Amanoslar’da yedi gerilla katledildi. Elini tetikten çekmiş gerilla katliamı başka alanlarda da sürüyor. Türk devleti termal kameralarla, heronlarla, gece ve gündüz dürbünleriyle, takiple, pusuyla ateşkes halindeki gerillaları öldürmeye devam ediyor. Elbisesinde termal kameranın renkli ışığını gören gerillanın işi o an bitmiş oluyor.

Kürt halkının evlatlarının kanı bu kadar uzcuz mu? Evet ucuz. Kürdün yaşamı ucuz. Halkın yüzde doksanın PKK’yi desteklediği köy, kasaba ve şehirlerde insanlar tutuklamalardan, birber gazından, açlıktan ve çaresizlikten bunalmış. Dağlardan indirilen evlatlarının oynanmaktan tanınmaz hale gelmiş cesetlerini kaldırmaktan bunalmış.
Alman Devrimi kanla bastırıldığında devrimin önderlerinden Rosa Lüxsemburg şöyle diyordu:

“Sizi gidi budala zaptiyeler sizi! Demek Berlin’de düzen hüküm sürüyor.”

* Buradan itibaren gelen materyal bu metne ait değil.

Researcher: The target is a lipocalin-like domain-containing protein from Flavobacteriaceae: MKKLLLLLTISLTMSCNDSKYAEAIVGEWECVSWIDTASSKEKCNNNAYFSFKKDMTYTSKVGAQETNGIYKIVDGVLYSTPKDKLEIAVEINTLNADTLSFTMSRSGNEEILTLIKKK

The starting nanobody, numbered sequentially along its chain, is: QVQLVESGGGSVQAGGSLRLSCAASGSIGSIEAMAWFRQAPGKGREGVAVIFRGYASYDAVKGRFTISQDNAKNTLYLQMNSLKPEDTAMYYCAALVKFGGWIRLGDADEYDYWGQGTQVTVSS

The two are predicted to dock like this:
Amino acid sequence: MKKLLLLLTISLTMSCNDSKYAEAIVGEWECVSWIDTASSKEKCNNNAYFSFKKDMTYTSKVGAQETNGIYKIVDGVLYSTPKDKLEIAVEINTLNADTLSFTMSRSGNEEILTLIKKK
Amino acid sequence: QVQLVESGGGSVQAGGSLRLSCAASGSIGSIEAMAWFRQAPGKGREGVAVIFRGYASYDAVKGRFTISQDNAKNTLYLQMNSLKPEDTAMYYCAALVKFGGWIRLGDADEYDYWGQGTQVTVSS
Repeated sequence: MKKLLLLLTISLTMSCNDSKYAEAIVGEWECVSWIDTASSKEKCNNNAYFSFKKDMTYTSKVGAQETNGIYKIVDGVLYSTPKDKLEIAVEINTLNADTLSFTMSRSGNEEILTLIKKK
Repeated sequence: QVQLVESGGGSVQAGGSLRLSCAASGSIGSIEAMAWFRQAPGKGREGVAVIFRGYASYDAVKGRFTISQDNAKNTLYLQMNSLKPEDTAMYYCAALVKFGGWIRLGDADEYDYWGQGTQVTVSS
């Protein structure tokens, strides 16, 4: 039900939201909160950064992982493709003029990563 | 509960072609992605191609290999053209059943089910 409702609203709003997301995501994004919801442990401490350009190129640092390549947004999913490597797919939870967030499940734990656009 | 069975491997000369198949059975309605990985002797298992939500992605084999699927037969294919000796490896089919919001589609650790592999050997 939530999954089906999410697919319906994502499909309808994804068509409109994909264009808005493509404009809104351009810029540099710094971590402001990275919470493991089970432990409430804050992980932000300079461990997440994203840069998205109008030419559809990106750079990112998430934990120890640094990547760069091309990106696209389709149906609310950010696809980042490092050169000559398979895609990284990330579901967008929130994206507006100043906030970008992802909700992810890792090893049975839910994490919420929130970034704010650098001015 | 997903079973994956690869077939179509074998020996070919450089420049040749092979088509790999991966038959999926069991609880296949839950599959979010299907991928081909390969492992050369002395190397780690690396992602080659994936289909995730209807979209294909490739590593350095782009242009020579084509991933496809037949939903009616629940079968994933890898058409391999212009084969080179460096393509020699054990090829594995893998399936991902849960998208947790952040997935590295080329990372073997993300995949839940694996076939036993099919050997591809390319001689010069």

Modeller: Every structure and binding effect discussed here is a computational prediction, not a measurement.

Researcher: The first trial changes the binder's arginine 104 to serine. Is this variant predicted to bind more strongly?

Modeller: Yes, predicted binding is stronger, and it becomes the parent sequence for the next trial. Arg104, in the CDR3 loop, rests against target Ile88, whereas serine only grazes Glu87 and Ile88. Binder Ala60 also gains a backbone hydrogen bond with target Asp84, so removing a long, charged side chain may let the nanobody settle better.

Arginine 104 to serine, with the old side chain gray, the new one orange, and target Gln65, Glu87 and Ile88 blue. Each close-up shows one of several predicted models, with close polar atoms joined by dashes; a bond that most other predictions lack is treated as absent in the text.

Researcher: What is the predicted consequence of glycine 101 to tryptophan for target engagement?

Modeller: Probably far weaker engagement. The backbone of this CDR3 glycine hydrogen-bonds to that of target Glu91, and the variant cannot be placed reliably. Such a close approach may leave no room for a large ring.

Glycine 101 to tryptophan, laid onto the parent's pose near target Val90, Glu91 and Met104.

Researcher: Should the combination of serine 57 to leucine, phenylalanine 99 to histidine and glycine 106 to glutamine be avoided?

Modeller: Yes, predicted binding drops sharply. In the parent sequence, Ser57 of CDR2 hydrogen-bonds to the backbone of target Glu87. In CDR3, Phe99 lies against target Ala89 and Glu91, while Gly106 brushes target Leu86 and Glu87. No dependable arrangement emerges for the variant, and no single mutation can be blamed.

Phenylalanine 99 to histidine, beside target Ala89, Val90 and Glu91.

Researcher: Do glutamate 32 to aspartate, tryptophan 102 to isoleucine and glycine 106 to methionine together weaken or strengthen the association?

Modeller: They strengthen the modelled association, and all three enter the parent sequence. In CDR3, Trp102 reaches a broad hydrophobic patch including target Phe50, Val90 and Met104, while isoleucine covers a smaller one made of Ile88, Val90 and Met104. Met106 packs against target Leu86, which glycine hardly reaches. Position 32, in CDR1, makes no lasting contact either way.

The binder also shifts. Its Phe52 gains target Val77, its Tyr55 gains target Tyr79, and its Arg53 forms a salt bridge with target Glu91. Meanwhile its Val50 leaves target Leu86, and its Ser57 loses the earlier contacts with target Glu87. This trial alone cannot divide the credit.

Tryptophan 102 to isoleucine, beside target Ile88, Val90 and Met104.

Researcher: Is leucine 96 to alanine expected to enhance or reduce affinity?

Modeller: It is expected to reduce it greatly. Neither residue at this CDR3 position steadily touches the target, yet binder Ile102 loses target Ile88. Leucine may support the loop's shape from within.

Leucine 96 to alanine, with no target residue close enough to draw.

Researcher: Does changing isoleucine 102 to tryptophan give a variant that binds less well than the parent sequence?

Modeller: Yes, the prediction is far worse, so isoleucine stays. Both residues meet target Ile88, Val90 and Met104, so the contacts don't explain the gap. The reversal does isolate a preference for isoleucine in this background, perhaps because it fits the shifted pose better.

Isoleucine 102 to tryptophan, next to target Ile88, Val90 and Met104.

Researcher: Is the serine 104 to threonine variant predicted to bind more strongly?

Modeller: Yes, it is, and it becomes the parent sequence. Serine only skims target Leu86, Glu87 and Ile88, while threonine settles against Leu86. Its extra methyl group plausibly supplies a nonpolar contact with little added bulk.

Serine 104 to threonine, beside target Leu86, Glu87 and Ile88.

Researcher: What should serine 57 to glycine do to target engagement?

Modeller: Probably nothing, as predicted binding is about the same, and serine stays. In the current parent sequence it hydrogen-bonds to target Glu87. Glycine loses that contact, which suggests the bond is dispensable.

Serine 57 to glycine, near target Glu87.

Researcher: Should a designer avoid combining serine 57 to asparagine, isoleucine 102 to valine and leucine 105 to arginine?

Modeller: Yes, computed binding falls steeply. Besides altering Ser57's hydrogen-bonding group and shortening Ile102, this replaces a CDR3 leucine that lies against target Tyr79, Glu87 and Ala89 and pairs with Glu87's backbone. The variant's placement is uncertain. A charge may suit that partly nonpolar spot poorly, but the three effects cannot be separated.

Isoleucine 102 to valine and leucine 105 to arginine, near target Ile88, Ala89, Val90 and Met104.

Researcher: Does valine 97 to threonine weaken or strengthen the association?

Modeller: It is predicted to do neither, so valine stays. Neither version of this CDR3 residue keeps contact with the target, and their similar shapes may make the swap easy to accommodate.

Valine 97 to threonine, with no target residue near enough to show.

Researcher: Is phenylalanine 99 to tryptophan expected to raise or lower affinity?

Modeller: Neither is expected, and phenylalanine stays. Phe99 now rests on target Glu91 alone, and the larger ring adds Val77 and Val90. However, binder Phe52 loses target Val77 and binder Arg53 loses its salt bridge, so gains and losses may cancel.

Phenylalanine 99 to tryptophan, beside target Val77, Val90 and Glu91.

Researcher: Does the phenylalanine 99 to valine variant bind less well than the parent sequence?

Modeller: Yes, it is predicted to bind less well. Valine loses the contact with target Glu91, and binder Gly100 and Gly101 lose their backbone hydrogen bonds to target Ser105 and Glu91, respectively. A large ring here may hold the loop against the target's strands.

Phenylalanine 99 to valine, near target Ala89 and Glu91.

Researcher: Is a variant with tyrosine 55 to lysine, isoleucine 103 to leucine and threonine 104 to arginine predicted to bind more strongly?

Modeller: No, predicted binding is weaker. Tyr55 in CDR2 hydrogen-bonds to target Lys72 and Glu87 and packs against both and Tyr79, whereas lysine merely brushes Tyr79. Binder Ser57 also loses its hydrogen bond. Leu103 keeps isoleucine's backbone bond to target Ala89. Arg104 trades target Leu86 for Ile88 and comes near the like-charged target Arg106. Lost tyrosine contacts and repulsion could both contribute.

Onca mücadeleye karşı Kürdistan’ın köy, şehir ve kasabalarında sömürgeci düzen yetkinleşmiş olarak hüküm sürüyor…

Ve dağlardan durmadan gerilla cesedi indiriliyor.

En acı olanı da, gerillaları katledenler, tanımaz hale getirdikleri cesetleri halkın içine atıyorlar ve “seçin evlatlarınızı” diyorlar. Sonra o evlatların cenaze törenlerine biber gazı ve dipçikle vuruyorlar.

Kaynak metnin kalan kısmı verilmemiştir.